The role of defects is controversially discussed in photocatalysis. Commonly, they are seen as trap states for photon-generated charge carriers, which either promote charge separation and enhance the activity of the photocatalyst or act as recombination centers and lower the photocatalytic performance of the material. The present work illustrates the crucial role of defects as potential reaction centers in photocatalysis. We show that the photocatalytic activity of a rutile TiO₂(110) single crystal toward alcohols in the gas phase can be varied by its degree of reduction.

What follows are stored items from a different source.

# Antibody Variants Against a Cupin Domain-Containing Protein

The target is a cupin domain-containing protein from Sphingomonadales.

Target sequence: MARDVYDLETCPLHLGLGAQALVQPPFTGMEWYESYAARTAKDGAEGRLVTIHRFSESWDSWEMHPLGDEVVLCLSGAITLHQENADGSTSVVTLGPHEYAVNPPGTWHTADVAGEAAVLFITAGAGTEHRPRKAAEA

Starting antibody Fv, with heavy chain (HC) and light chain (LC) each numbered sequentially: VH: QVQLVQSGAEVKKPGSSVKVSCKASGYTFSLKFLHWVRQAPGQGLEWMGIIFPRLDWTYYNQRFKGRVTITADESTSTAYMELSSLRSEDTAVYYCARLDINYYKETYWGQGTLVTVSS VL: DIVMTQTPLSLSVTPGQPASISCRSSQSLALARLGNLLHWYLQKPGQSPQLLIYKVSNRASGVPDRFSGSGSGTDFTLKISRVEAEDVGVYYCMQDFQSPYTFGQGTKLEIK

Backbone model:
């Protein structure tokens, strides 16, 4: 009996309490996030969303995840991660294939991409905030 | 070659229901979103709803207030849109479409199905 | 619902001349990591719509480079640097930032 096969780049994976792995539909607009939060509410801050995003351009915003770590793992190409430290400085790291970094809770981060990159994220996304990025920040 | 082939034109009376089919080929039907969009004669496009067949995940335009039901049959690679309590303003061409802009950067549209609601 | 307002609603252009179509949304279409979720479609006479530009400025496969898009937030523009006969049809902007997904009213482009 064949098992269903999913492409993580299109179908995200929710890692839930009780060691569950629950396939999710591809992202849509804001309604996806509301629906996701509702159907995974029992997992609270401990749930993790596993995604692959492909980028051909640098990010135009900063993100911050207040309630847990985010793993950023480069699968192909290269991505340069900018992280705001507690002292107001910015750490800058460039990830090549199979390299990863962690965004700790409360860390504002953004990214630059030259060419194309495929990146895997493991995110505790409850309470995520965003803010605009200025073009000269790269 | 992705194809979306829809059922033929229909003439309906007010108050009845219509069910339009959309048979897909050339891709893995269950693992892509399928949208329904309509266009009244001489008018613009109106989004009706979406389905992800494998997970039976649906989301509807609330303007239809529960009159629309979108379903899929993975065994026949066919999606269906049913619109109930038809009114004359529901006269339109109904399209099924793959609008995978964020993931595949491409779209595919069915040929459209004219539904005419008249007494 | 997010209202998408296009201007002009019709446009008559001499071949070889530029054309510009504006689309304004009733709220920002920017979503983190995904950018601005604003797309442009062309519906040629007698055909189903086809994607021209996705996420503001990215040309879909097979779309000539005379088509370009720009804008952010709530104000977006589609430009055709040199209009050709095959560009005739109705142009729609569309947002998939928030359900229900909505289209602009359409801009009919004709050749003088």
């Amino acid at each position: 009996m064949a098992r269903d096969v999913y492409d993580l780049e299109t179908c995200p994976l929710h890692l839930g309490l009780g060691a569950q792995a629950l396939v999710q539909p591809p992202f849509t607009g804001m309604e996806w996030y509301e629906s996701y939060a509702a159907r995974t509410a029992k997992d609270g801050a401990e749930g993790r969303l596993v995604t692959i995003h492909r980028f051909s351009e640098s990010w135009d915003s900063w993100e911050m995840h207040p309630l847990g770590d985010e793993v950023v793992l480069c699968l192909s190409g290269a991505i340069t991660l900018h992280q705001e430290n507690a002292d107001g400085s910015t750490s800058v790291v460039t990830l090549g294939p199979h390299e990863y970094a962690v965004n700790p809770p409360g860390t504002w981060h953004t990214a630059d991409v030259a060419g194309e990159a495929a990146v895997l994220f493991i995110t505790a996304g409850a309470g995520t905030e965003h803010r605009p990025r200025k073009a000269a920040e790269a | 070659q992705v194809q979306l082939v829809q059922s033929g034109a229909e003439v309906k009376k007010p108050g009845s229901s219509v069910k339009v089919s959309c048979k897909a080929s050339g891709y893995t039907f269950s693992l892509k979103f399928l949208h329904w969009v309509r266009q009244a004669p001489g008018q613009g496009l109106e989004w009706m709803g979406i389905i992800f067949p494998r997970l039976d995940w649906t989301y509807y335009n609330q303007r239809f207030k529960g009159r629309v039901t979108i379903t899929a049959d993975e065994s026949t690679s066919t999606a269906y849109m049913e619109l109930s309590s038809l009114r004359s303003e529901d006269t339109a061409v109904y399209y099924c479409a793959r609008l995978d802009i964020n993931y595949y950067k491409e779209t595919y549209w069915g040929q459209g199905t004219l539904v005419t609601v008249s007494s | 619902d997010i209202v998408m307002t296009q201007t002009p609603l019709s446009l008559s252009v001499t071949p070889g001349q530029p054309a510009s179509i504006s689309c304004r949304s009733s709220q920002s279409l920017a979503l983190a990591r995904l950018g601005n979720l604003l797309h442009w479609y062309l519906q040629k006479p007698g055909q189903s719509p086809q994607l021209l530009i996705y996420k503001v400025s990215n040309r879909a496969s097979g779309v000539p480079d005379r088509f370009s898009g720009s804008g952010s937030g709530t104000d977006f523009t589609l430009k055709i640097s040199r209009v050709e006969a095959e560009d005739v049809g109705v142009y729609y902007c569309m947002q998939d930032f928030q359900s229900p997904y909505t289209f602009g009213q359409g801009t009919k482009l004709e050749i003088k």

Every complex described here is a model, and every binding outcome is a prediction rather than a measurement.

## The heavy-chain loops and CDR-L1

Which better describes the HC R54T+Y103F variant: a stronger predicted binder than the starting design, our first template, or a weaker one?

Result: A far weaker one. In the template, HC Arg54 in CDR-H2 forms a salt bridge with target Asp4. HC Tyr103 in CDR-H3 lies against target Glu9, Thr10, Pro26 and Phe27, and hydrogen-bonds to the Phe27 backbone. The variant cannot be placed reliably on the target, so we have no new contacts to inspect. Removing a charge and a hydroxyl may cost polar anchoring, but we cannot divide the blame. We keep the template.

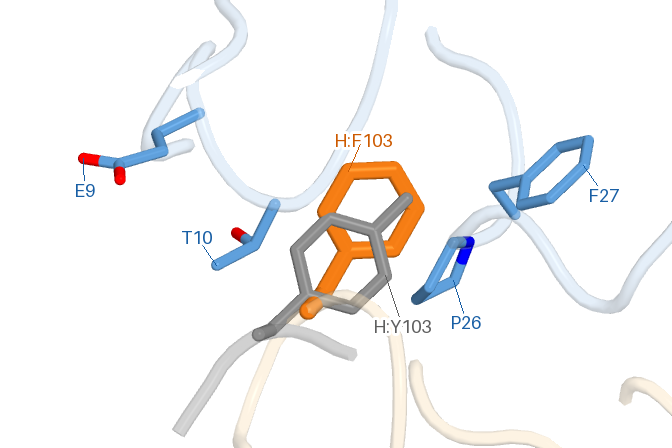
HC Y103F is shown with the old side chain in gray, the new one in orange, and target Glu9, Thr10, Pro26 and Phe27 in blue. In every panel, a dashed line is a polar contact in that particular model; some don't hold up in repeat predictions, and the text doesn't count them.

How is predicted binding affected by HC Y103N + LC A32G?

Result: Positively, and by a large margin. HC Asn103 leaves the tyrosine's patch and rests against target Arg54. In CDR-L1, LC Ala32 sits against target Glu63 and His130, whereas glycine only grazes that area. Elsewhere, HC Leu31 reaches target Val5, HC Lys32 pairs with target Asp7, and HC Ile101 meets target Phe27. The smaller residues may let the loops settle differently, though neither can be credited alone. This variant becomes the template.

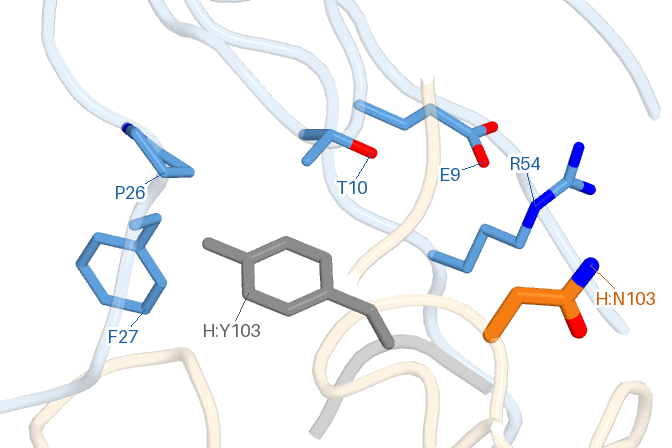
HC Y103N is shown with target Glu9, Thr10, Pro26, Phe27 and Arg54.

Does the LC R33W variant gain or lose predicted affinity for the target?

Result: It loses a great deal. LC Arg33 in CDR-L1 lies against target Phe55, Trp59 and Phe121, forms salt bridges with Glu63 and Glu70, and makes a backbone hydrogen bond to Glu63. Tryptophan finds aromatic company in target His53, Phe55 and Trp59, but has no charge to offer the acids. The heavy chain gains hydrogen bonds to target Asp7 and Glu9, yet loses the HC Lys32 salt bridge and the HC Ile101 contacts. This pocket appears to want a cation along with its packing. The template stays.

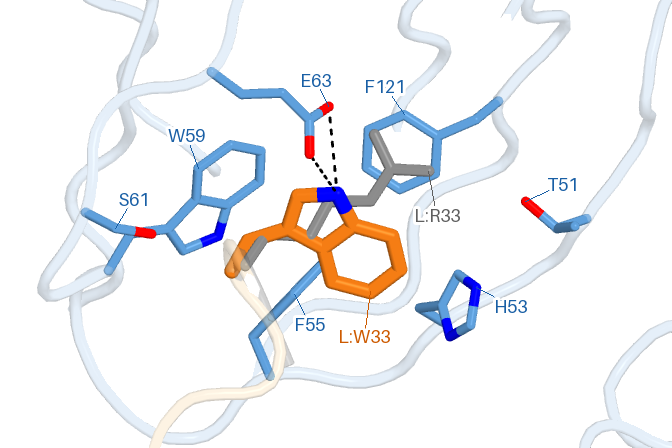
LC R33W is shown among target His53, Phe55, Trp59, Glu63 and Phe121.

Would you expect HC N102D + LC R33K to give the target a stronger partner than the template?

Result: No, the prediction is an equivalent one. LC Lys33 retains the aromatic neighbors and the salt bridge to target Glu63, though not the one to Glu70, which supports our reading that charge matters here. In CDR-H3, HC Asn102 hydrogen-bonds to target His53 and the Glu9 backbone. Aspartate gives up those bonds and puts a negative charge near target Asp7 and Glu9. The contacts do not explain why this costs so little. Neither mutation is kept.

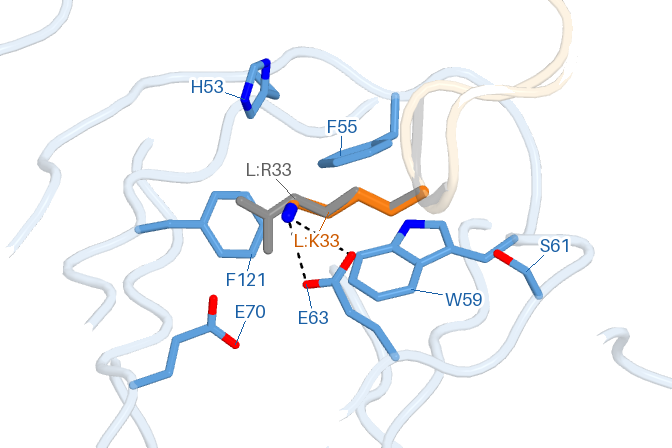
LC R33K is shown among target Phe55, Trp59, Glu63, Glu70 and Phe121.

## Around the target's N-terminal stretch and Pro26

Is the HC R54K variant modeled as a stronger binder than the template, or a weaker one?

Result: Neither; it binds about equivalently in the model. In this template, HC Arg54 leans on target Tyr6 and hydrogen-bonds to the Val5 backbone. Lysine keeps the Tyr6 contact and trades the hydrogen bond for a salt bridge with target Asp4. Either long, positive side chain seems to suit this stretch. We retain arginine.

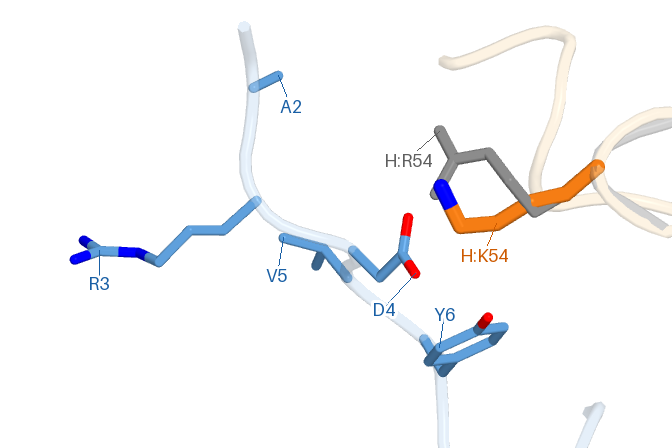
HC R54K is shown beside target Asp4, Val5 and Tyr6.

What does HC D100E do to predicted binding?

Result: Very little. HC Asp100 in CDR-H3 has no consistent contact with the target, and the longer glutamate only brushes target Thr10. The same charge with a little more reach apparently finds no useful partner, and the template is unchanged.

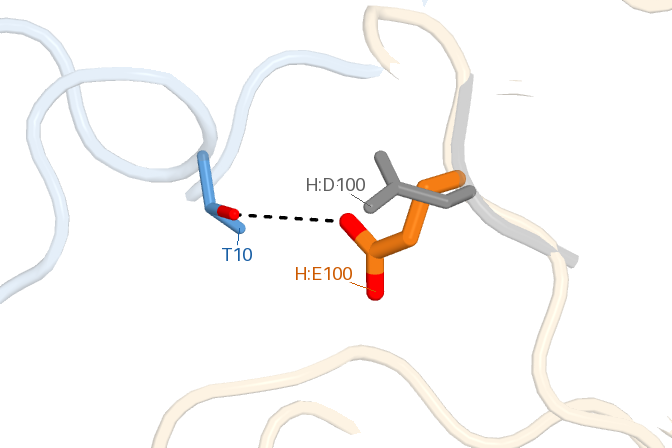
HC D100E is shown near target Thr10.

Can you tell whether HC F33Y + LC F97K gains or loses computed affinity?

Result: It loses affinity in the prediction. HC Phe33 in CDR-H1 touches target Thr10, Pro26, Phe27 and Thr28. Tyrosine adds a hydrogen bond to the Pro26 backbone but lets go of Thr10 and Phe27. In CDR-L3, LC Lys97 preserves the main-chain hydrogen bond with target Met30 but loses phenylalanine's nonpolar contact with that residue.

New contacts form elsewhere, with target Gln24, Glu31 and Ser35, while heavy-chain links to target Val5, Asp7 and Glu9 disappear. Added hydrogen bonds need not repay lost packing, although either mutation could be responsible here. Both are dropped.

Specific heat treatments of the semiconductor lead to the formation of different concentrations of defect states, in particular bridge-bonded oxygen vacancies (BBO_V), to which we assign the role of photoactive sites. Here, the dissociative adsorption of the alcohol and its subsequent photoconversion occurs. Our evaluation of the catalytic methanol photooxidation under different reaction conditions further reveals the importance of alcohol surface diffusion, whose influence on the catalytic activity is rationalized based on a capture zone around each BBO_V. If a methanol molecule hits the TiO₂ surface in this zone, it can be photoconverted even when it does not land directly on the photoactive site. Finally, an analysis of the return to the dark state of reactant and products upon interrupting the illumination enables us to determine methoxy coverages on the photocatalyst prior to illumination, which also scale with the concentration of BBO_Vs. We find that methoxies abound on Pt-loaded titania in the dark, which explains the increased product formation in the first seconds of photocatalysis.